Instructions to follow:
From the records below, pull each line that has "DVQLQESGPSLVKPSQTLSLTCSVTGDSIKAHQWSWIRKFPGNRLEYMGYVNYRGRAYYNPSLKSRISITRDTSKNQYYLDLNSVTTEDTATYYCANRALAYWGQGTLVTVSA".

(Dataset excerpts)
■ ■ ■ ■ ■ ■ ■

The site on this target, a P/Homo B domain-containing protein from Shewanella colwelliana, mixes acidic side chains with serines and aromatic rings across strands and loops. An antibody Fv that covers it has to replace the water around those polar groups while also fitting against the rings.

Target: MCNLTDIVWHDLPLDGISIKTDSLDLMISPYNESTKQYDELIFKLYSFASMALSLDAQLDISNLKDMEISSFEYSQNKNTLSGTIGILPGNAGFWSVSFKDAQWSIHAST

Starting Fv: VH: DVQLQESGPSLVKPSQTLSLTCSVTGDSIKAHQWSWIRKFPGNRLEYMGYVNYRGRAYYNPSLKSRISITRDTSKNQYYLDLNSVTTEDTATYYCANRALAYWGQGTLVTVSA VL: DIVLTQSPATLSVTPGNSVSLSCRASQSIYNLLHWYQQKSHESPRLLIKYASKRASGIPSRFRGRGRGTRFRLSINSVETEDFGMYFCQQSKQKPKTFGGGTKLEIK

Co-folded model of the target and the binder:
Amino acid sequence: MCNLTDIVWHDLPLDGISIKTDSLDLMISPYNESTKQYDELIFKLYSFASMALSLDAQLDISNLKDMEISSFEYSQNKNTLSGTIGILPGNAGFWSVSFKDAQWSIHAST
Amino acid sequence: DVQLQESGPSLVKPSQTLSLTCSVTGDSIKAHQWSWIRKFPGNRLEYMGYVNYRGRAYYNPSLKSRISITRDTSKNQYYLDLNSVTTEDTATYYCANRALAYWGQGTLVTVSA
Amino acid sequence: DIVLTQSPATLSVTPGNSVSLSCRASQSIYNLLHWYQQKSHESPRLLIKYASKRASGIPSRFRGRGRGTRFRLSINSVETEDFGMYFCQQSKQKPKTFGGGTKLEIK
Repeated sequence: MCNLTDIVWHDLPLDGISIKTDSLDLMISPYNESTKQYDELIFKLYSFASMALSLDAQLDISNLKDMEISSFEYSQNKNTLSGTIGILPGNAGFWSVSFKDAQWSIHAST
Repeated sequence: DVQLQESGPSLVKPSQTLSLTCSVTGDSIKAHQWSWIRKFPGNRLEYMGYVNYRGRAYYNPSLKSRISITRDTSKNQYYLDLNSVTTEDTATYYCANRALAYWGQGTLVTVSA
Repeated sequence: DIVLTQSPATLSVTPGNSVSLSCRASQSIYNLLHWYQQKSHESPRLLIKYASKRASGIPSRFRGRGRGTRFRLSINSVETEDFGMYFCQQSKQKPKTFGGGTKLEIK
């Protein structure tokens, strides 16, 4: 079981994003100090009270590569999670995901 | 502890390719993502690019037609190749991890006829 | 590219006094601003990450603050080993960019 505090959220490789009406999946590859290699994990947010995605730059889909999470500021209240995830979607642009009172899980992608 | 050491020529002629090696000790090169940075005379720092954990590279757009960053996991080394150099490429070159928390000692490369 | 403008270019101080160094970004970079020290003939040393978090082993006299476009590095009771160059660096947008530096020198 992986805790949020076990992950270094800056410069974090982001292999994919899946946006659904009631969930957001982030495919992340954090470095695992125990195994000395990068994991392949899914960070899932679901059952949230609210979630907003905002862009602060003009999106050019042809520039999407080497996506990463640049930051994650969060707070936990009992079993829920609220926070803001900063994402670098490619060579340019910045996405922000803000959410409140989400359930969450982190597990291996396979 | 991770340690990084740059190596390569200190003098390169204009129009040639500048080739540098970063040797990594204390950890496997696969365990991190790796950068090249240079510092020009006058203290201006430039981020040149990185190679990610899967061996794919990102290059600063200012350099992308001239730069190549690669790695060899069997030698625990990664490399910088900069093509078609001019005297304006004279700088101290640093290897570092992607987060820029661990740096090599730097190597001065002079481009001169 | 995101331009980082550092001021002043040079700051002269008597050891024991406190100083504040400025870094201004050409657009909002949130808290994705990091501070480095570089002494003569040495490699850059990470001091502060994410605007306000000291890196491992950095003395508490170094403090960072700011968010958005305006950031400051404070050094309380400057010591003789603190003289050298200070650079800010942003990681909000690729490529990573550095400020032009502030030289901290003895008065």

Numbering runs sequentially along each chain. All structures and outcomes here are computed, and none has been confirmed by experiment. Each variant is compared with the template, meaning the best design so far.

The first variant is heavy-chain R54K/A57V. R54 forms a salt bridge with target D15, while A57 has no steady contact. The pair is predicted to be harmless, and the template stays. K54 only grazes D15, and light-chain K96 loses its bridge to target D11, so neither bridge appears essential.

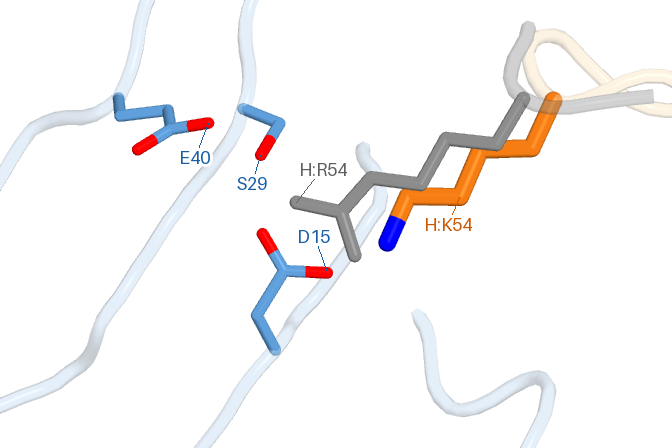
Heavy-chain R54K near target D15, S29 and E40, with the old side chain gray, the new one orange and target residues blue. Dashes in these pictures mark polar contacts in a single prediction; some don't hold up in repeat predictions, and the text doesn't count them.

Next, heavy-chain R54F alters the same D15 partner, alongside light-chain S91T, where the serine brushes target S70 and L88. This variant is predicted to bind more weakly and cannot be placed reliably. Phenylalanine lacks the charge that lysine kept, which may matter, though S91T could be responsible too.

■ ■ ■ ■ ■ ■ ■

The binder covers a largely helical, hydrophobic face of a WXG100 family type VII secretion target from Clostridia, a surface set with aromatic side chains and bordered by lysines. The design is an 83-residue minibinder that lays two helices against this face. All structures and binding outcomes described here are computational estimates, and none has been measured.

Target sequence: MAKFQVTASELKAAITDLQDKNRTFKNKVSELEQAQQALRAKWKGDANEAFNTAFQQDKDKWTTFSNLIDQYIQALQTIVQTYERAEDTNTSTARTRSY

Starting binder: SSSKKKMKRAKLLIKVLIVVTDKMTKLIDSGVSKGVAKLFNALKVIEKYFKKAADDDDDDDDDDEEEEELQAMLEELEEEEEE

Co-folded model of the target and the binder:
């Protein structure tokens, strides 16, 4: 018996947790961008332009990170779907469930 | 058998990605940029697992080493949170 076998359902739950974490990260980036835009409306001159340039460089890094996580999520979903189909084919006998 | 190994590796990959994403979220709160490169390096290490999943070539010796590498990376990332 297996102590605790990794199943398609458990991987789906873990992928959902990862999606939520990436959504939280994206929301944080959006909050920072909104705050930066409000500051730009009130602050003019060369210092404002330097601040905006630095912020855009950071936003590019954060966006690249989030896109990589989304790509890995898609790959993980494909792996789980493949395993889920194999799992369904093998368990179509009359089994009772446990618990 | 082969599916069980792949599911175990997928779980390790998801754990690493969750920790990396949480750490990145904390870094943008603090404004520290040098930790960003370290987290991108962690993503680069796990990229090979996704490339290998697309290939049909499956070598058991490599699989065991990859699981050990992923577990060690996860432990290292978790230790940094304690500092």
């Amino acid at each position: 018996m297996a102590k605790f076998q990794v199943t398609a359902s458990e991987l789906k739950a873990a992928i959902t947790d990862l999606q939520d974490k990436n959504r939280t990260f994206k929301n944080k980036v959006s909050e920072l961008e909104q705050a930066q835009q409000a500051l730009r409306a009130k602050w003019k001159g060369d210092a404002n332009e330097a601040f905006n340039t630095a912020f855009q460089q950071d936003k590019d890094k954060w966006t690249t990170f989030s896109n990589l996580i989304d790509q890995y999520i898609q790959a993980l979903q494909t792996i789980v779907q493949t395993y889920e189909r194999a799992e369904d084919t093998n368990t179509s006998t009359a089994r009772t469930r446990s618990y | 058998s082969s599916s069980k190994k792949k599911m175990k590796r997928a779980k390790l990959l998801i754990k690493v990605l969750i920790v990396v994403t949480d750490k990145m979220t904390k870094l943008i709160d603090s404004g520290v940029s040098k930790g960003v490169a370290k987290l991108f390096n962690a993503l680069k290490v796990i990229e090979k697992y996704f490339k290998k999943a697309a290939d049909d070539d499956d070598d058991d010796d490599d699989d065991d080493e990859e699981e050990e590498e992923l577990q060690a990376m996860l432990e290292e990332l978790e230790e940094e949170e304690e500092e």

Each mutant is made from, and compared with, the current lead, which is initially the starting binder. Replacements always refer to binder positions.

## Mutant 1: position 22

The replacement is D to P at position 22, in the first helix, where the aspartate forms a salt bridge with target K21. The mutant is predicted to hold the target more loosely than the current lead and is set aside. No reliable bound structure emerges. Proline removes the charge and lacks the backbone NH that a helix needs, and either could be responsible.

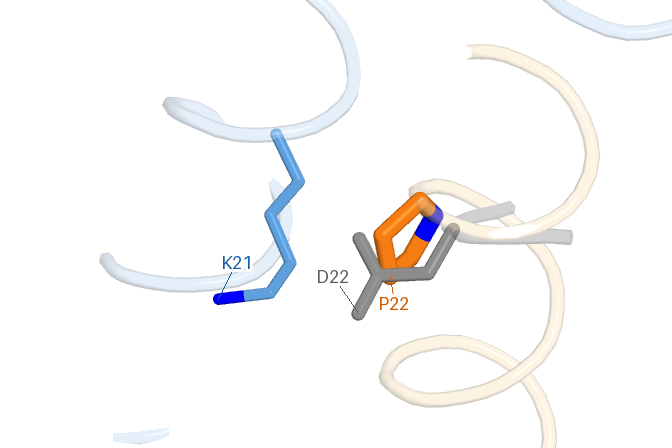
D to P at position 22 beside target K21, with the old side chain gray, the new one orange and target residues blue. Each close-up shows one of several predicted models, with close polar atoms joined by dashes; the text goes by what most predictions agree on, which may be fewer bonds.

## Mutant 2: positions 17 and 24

■ ■ ■ ■ ■ ■ ■

Exercise answer:
Starting Fv: VH: DVQLQESGPSLVKPSQTLSLTCSVTGDSIKAHQWSWIRKFPGNRLEYMGYVNYRGRAYYNPSLKSRISITRDTSKNQYYLDLNSVTTEDTATYYCANRALAYWGQGTLVTVSA VL: DIVLTQSPATLSVTPGNSVSLSCRASQSIYNLLHWYQQKSHESPRLLIKYASKRASGIPSRFRGRGRGTRFRLSINSVETEDFGMYFCQQSKQKPKTFGGGTKLEIK
Amino acid sequence: DVQLQESGPSLVKPSQTLSLTCSVTGDSIKAHQWSWIRKFPGNRLEYMGYVNYRGRAYYNPSLKSRISITRDTSKNQYYLDLNSVTTEDTATYYCANRALAYWGQGTLVTVSA
Repeated sequence: DVQLQESGPSLVKPSQTLSLTCSVTGDSIKAHQWSWIRKFPGNRLEYMGYVNYRGRAYYNPSLKSRISITRDTSKNQYYLDLNSVTTEDTATYYCANRALAYWGQGTLVTVSA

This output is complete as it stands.